First Evidence of Schmallenberg Virus Circulation in Scotland.

Farmers have been urged to remain vigilant after the first evidence emerged that Schmallenberg Virus (SBV) was circulating in Scotland in 2012.

Eight cows in a dairy herd at the Barony campus of Scotland’s Rural College in Dumfries and Galloway have tested positive for SBV antibodies, indicating exposure to the virus in 2012, although  at a low prevalence. No deformed calves have yet been born to the 160-strong herd on the farm.

The animals were homebred and no animals had been added to the herd from outside Scotland.

The virus – which can cause abortions and birth defects in animals – was first detected in Southern England in January 2012. Although a small number of animals that had recently moved into Scotland have previously tested positive for SBV antibodies, this is the first evidence that suggests exposure to infected midges in Scotland.

“Since Schmallenberg was first detected in the south of England we have watched it spread slowly northwards. Confirmation of its arrival in Scotland is, therefore, no surprise but is nonetheless disappointing and undoubtedly a headache which farmers could do without at the moment,” said Rural Affairs Secretary, Richard Lochhead.

“Following that confirmation, farmers should continue to exercise vigilance, particularly when moving animals onto their farm and should consider testing breeding stock for the SBV antibody.”

Lochead warned that, “Current evidence from surveillance carried out across Europe suggests that infection with Schmallenberg virus has a relatively low impact, but we know that it can cause difficulties when cows or ewes are infected in the early stages of pregnancy.”

Brian Hosie, Manager of SAC Consulting Veterinary Services, said, “Any farmers who encounter foetal abnormalities, stillbirths or newborns showing signs of nervous disease should contact their vet, or local SAC Consulting: Veterinary Services Disease Surveillance Centre (DSC).
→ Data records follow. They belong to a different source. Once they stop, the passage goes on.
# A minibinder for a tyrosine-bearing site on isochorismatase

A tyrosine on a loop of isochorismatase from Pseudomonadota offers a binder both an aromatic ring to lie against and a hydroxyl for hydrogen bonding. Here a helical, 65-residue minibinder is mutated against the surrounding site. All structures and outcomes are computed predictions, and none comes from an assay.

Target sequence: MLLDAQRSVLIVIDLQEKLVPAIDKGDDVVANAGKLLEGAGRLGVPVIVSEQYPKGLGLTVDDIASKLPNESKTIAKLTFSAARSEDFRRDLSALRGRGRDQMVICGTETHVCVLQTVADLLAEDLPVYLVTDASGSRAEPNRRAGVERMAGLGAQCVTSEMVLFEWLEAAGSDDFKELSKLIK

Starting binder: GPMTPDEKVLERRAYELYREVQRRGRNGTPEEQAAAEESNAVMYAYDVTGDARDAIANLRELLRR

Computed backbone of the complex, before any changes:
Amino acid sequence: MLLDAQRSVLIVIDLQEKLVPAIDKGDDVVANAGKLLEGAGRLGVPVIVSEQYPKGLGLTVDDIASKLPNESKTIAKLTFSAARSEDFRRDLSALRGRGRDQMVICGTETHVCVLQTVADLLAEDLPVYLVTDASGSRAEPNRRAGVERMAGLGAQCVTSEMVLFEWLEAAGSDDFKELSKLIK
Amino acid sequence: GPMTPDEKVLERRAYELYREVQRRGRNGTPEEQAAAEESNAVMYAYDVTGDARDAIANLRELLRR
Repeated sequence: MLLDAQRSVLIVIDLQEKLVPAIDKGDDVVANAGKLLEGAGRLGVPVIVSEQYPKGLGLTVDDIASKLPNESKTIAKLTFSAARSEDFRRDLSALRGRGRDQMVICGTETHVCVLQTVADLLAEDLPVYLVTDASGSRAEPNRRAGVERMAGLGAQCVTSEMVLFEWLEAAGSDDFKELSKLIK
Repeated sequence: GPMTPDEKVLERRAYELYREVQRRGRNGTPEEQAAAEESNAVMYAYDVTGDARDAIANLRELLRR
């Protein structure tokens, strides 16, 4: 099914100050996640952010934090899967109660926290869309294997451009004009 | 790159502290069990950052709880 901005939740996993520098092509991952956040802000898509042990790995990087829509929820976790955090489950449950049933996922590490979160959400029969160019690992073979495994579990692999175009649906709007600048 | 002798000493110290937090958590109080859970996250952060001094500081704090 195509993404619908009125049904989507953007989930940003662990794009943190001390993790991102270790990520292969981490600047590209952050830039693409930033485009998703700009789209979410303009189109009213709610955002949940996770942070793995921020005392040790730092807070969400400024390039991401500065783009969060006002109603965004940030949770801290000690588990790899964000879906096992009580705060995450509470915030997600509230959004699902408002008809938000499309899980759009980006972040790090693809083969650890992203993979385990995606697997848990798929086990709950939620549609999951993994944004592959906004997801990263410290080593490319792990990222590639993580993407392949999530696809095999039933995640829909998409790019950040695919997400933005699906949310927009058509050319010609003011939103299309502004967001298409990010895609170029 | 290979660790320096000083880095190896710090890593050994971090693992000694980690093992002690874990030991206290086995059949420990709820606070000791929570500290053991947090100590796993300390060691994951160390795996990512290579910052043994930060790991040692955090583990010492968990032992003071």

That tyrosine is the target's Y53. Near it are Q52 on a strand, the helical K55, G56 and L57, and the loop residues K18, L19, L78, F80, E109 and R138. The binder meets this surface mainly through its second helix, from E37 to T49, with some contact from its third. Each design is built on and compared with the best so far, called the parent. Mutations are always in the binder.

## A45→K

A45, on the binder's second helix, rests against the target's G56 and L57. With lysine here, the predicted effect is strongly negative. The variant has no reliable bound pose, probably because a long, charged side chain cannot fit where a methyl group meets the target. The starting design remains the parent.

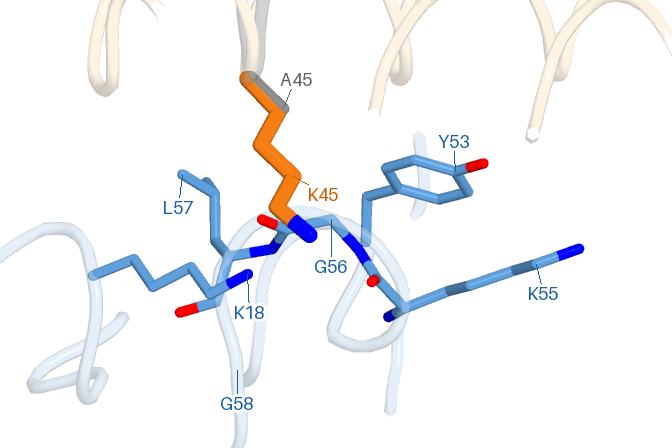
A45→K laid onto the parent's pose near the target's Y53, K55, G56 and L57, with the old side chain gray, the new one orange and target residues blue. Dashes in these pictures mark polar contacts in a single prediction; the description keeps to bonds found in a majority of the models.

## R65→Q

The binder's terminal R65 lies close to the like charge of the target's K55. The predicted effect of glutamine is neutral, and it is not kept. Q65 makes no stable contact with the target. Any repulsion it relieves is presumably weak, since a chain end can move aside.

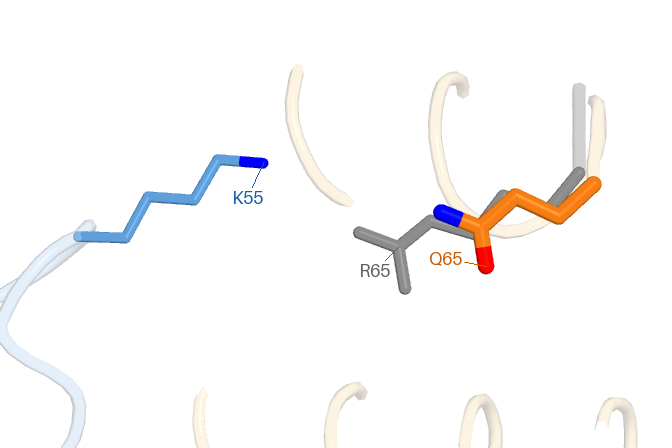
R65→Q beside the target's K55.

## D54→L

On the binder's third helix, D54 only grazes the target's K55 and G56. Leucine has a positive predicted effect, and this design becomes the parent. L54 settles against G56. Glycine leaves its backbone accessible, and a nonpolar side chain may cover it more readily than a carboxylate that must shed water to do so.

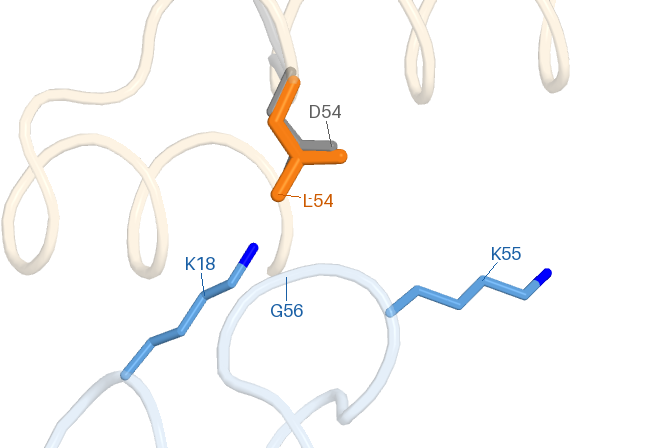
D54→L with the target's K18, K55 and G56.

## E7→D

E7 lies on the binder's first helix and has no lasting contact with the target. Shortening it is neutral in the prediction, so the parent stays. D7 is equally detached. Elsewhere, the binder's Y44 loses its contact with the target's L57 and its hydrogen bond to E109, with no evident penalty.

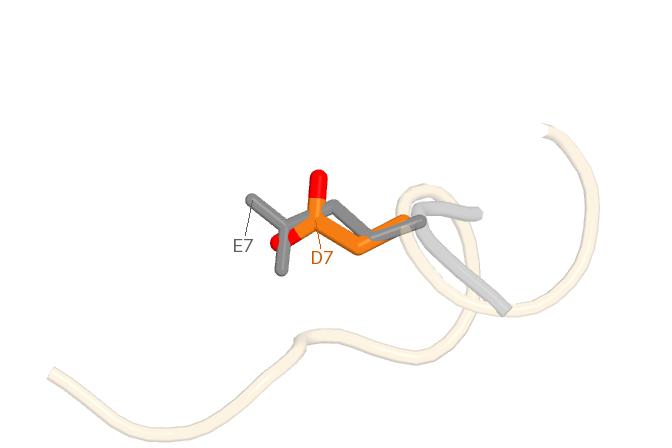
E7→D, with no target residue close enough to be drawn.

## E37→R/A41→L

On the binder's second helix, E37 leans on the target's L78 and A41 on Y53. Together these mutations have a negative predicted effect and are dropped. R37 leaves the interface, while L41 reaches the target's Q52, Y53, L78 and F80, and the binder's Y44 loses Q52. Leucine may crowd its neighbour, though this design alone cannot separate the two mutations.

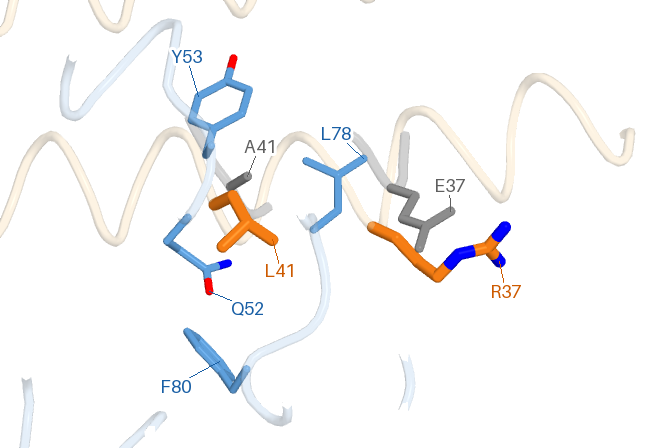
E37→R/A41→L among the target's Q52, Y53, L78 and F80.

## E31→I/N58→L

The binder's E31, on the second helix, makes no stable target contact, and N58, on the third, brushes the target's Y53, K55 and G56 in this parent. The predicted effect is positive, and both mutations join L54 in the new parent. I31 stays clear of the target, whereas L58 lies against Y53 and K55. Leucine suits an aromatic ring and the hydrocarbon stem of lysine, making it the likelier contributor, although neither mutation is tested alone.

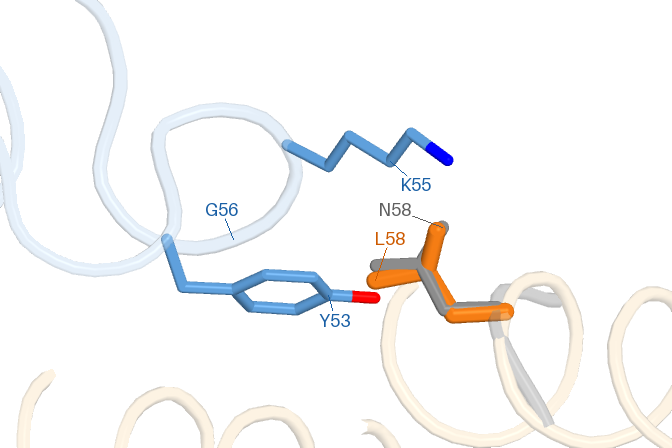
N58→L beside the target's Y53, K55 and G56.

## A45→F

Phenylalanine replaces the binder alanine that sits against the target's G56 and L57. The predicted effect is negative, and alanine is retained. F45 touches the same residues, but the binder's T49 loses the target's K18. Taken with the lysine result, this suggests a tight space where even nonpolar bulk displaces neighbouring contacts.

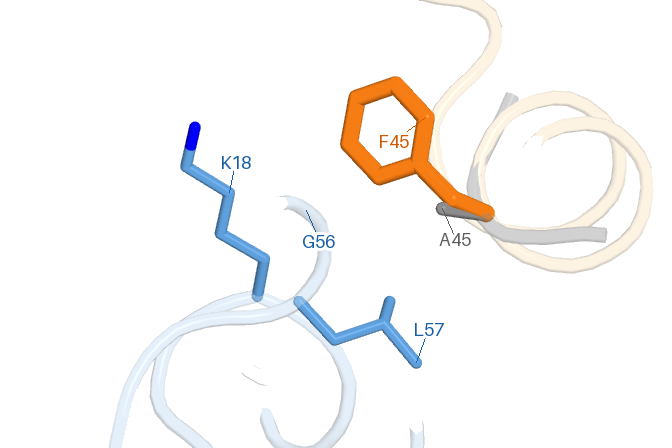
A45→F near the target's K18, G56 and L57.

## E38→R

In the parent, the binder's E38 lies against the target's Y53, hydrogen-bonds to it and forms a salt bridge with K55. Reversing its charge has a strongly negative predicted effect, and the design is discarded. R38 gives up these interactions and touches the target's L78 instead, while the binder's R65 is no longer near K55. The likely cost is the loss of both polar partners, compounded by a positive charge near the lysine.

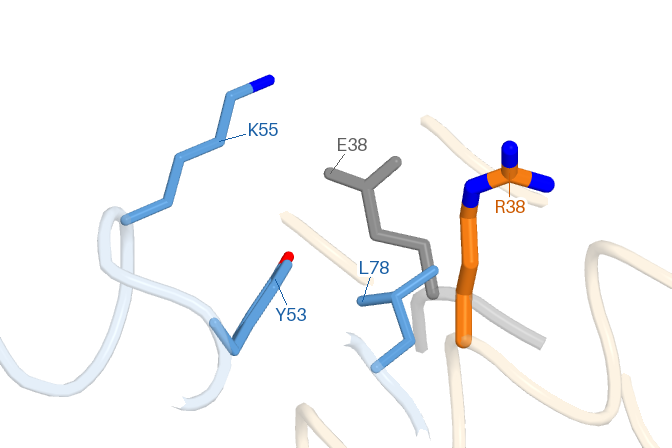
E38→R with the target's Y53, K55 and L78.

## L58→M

“Do not assume these are cases of Schmallenberg virus infection as other diseases can cause birth defects in lambs and calves and it is important to know which you are dealing with.”

Biobest and SAC Consulting Veterinary Services, part of SRUC, (in conjunction with NFU Scotland) are about to begin a Schmallenberg surveillance scheme in Scotland. They are identifying dairy farms that would be willing to take part in the testing of bulk milk to help flag up any spread of the virus across the country.

Colin Mason, Manager of SAC Consulting Veterinary Services DSC at Dumfries, said, “These new results arose from testing we chose to do as part of other routine sampling at Barony. While the results were unexpected they will now help us plan our breeding programme and consider vaccination when it becomes available later this year. That’s exactly what we hope any findings of the proposed screening programme will help others with.”